Virginia Tech only had three penalties in the 2001 game against the Hurricanes. But Grant Noel threw five interceptions, and never was pulled from the game – I’m not kidding. It was painful to watch. Reed was one of his best receivers that day, unfortunately.
Five interceptions and we still almost beat the #1 team in the country – a team loaded to the gills with NFL talent. How in the hell does that happen? Well, how did we just beat Ohio State on the road in their season opener at home with three turnovers and ten penalties?!
I’m sure there are numerous factors that account for this shocking outcome. I won’t dwell on all the ones that I can think of. I’ll conclude with Captain Obvious that it was a "combination of things."
However, if I were pressed to sum it all up as tersely as possible, I’d say bottom line: We wanted this game a lot more than Ohio State did. Our coaches coached this way; our players played this way; our fans "fanned" this way. We were not going to let turnovers and penalties hold us down. We were desperate for a win like this. When Hokies truly get desperate, and completely sick and tired of losing big games against elite programs, this is precisely what we are capable of doing.
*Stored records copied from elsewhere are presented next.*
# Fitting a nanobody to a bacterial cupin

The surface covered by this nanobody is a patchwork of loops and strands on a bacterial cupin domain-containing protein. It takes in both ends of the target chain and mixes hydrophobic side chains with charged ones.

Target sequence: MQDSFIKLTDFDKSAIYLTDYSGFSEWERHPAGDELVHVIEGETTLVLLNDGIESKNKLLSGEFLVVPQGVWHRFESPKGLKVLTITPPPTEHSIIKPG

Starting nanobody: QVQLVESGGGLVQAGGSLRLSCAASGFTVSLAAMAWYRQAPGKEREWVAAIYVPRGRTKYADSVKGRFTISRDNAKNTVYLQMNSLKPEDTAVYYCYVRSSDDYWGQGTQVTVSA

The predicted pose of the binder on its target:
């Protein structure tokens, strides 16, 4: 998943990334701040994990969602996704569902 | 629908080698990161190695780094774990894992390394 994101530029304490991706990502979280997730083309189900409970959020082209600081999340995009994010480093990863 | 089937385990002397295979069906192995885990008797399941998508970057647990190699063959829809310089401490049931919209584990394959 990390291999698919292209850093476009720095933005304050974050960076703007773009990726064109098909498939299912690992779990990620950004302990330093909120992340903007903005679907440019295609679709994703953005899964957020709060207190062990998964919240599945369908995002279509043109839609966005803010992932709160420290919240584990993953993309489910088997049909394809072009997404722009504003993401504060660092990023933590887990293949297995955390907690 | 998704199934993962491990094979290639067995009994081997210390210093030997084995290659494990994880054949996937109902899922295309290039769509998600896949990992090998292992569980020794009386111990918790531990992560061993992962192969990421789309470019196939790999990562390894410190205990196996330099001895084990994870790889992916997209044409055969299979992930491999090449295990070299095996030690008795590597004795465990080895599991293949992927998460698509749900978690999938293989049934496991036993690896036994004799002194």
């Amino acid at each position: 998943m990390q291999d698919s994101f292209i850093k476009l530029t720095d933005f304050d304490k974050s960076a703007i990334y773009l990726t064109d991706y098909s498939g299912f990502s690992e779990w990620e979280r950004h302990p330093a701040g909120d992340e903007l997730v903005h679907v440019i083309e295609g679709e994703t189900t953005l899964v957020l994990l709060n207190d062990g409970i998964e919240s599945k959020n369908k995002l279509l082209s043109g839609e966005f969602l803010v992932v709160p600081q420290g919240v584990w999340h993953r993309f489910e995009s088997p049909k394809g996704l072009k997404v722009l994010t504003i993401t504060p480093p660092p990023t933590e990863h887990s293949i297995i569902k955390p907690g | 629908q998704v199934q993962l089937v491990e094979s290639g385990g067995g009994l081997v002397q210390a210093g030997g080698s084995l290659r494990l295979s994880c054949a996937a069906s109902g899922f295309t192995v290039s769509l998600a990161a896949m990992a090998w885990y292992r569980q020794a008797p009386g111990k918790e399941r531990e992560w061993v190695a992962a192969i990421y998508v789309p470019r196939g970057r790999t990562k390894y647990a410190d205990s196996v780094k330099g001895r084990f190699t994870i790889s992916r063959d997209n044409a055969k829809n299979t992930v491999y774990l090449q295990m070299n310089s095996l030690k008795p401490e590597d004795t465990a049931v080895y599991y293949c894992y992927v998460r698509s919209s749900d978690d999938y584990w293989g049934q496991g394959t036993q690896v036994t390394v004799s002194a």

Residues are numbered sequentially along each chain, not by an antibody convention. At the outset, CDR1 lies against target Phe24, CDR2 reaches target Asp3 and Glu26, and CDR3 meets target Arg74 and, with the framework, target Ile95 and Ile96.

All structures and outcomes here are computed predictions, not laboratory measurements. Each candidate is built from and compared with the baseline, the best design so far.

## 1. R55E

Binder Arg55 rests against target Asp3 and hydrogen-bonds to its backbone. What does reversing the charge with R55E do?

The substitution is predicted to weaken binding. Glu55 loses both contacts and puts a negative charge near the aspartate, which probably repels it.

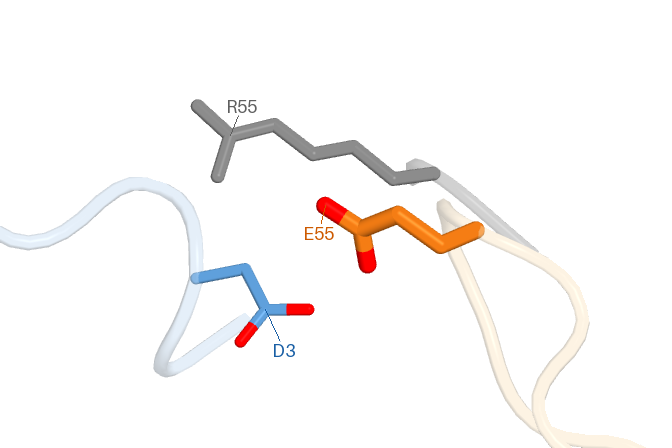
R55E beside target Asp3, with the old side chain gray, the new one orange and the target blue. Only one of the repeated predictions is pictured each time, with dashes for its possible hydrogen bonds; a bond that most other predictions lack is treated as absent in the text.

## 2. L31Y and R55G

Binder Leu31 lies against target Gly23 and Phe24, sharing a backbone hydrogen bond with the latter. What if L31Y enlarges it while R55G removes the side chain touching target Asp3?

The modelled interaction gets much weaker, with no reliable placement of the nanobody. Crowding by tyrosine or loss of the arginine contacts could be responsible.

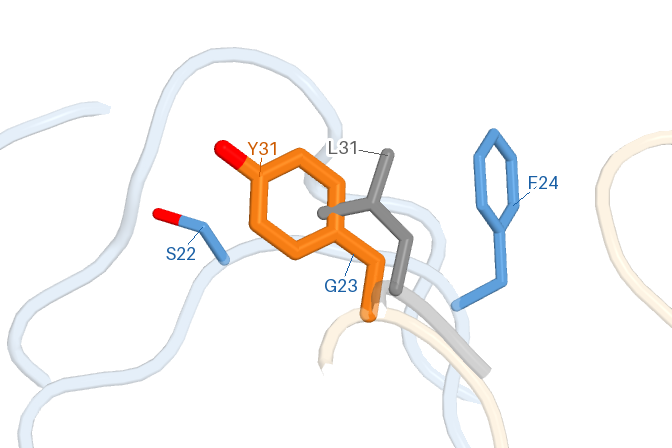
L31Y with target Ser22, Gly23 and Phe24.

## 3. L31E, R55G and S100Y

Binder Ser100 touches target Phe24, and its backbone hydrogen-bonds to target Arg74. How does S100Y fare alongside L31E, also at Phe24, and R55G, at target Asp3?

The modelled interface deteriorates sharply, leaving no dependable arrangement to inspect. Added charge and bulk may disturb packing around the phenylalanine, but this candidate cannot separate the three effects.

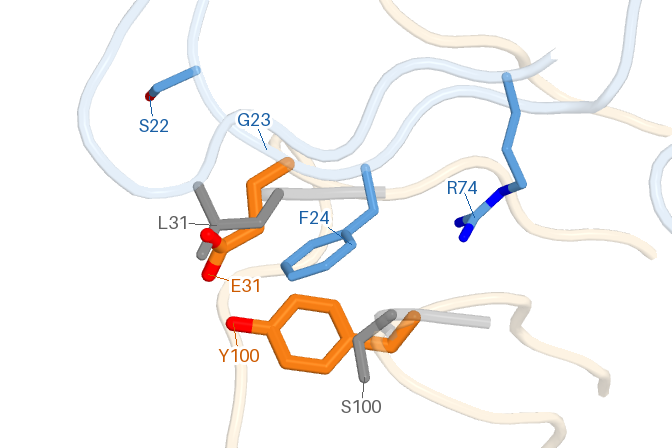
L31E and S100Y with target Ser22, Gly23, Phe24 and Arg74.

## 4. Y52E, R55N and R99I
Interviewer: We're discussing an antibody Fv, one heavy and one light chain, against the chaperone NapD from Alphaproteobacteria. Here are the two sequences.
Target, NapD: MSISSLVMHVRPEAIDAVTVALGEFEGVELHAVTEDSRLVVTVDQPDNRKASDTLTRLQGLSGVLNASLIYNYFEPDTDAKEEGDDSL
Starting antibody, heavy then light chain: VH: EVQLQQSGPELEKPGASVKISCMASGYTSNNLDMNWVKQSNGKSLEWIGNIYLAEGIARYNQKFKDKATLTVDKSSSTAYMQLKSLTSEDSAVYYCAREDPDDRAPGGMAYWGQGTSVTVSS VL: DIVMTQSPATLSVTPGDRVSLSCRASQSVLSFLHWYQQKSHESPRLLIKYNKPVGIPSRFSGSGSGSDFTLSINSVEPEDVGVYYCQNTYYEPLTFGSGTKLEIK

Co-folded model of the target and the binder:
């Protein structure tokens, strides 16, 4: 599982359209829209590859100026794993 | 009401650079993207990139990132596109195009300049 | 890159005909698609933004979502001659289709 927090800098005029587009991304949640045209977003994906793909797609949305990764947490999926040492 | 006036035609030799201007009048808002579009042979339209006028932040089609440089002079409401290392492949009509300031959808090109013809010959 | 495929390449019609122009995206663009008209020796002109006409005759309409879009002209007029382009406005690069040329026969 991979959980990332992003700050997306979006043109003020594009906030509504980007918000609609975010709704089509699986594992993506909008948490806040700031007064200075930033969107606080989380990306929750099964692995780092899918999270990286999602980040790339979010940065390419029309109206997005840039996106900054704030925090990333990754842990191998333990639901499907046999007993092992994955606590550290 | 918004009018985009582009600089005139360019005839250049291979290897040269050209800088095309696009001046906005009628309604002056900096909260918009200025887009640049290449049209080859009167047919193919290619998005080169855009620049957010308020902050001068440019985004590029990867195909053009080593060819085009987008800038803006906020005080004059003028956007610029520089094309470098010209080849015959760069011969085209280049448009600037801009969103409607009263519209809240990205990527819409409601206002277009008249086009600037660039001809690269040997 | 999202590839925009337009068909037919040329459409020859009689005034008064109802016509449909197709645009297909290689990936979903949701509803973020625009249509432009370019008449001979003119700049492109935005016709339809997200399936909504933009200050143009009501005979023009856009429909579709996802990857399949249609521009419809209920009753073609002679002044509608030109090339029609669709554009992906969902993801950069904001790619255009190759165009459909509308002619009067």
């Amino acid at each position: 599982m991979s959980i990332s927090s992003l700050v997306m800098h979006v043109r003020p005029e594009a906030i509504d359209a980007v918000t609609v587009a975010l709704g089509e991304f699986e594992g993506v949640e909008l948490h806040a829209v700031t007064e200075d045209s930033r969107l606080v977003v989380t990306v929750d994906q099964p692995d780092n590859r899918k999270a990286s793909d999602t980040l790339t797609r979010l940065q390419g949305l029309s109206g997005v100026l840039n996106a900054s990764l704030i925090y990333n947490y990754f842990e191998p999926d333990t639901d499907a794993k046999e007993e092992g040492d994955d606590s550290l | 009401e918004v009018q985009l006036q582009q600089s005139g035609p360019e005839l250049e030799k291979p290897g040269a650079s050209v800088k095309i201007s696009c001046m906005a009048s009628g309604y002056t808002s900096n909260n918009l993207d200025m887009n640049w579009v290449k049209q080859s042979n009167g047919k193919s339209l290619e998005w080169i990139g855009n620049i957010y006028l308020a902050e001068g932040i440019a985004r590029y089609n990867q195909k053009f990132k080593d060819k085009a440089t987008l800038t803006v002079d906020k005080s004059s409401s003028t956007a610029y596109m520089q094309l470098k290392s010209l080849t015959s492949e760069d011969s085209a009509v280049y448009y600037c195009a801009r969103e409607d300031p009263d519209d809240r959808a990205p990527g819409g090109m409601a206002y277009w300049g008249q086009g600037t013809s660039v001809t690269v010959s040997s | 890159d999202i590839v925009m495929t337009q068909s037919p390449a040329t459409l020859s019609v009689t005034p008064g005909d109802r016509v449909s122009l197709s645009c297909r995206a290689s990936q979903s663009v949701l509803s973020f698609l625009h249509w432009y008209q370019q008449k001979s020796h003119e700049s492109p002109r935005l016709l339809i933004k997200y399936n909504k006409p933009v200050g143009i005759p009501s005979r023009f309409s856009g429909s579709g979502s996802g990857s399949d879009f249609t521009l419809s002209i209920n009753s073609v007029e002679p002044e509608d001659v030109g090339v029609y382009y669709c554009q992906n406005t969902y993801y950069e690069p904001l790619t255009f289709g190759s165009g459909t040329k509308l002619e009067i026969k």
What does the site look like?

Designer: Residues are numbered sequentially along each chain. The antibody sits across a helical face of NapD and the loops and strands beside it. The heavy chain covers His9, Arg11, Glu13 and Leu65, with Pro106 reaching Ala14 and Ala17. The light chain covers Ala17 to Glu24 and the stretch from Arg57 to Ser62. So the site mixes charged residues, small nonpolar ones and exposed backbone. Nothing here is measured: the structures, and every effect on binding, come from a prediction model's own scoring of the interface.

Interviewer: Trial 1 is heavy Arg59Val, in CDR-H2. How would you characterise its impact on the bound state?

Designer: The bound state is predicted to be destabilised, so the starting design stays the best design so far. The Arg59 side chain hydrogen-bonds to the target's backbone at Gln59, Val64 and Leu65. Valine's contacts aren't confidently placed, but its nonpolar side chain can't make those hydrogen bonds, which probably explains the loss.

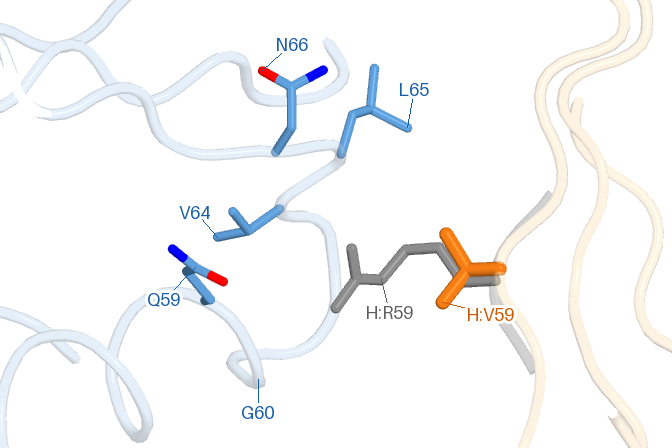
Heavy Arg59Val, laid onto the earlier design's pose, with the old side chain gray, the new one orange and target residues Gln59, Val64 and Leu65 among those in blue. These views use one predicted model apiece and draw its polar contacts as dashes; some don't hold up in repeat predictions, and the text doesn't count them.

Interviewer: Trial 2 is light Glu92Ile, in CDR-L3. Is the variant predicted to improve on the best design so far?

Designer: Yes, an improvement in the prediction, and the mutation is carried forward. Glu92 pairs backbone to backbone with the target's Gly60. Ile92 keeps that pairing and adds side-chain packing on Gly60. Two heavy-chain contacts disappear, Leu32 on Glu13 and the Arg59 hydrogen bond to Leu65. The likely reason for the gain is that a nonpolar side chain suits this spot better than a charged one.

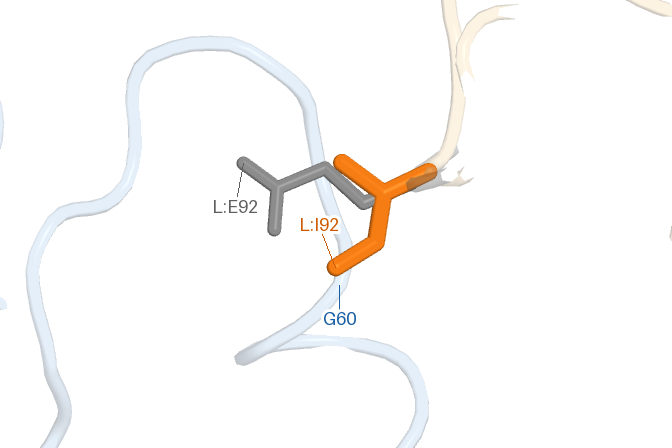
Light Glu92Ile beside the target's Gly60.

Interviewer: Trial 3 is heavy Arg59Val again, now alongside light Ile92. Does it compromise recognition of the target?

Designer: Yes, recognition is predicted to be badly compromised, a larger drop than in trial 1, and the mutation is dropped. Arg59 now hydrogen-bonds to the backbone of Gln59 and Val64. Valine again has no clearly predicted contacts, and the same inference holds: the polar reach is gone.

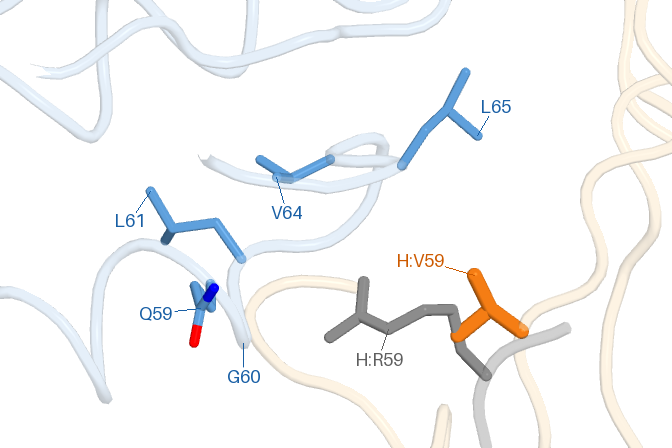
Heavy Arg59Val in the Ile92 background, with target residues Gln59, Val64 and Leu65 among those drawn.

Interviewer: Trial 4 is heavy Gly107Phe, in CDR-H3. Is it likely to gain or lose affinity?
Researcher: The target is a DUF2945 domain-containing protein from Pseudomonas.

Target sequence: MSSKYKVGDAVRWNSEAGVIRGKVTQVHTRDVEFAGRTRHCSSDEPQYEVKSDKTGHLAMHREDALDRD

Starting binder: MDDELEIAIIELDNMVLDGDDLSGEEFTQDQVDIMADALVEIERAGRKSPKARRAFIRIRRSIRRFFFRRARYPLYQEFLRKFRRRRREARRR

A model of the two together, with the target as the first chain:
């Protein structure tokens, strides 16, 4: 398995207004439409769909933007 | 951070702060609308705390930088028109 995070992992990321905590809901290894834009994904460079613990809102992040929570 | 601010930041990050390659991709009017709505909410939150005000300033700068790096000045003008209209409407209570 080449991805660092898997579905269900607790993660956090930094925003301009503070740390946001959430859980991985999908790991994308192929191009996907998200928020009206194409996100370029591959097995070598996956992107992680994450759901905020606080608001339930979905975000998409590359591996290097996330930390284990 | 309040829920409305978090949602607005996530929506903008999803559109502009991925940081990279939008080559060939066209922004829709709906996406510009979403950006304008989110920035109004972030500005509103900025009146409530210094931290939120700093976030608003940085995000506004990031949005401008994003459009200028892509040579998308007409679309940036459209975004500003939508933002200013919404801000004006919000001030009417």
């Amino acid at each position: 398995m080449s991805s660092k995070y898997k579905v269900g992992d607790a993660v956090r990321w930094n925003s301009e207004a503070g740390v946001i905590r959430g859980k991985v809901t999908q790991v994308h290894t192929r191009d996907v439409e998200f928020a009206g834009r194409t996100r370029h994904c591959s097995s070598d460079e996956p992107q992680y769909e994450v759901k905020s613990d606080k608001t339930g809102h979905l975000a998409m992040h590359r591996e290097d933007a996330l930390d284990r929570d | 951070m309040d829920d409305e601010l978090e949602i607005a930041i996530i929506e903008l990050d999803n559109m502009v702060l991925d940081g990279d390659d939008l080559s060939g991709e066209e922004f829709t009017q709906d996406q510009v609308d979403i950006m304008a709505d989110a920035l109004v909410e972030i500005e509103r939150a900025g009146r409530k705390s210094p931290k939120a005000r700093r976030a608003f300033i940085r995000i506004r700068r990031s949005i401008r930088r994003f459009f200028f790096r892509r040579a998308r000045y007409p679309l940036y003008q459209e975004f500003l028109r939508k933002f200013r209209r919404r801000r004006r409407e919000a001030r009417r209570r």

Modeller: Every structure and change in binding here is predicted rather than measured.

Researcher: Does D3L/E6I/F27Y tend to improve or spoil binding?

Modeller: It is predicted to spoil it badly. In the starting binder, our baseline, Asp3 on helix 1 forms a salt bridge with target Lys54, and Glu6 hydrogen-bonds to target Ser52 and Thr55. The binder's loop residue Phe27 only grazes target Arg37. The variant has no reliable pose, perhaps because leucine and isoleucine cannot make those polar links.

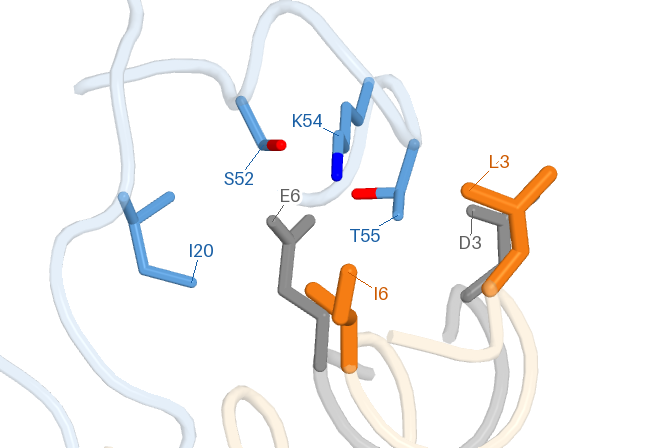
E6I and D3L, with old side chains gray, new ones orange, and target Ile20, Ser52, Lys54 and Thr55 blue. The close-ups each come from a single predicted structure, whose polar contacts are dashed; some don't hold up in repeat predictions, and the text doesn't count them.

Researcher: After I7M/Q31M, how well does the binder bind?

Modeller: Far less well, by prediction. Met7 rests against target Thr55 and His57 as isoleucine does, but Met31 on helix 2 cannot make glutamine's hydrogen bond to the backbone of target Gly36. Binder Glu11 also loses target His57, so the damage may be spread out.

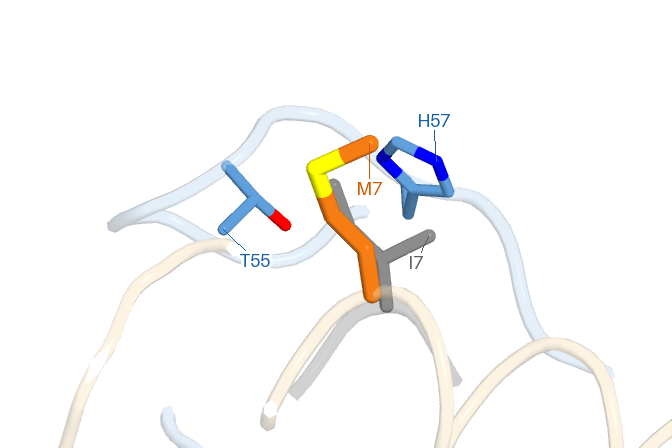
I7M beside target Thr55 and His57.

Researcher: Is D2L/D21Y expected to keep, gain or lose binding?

Call it the hair on fire factor.
The problem is that players, coaches, and fans can’t just whip up this sort of frenzy whenever we choose. In a certain respect, it just happens, when the circumstances are right and we are receptive to the fire.
To clarify: I’m not suggesting that leaving absolutely everything you have on the field (or in the stands, or in front of the TV) is not up to you. The hair on fire mode, though, is a notch above this. When a team is in this mode, it always "moves on to the next play," as Michael Brewer so elegantly put it when pressed to describe how he kept ticking after his miscues and the big hits he took.
There is no other option, when there is fire coming off your noggin.
You move on, whether it’s a touchdown or an interception or a terrible penalty: you move on. Until there is no more moving on to do, for that game. No single mistake or misstep is allowed to quell the focus and effort. Nor is a huge touchdown.
That’s why Bucky Hodges will be exercising solo with Beamer very early this week after his doodle dance in the end zone in the 4th quarter. It’s not so much that he celebrated a bit too much, as it is that for a moment his mental discipline threatened to flag. That stuff is like a contagion. As Barney Fife used to say, you have to "nip it in the bud."
The challenge now for this team is to move on to the next game. East Carolina’s program may not be as sexy as Ohio State’s. But what if they come into Lane with their hair on fire? We better be ready to douse it, one play at a time.
Sometimes you not only can fight fire with fire, you must. Let’s hope this is a hair on fire season.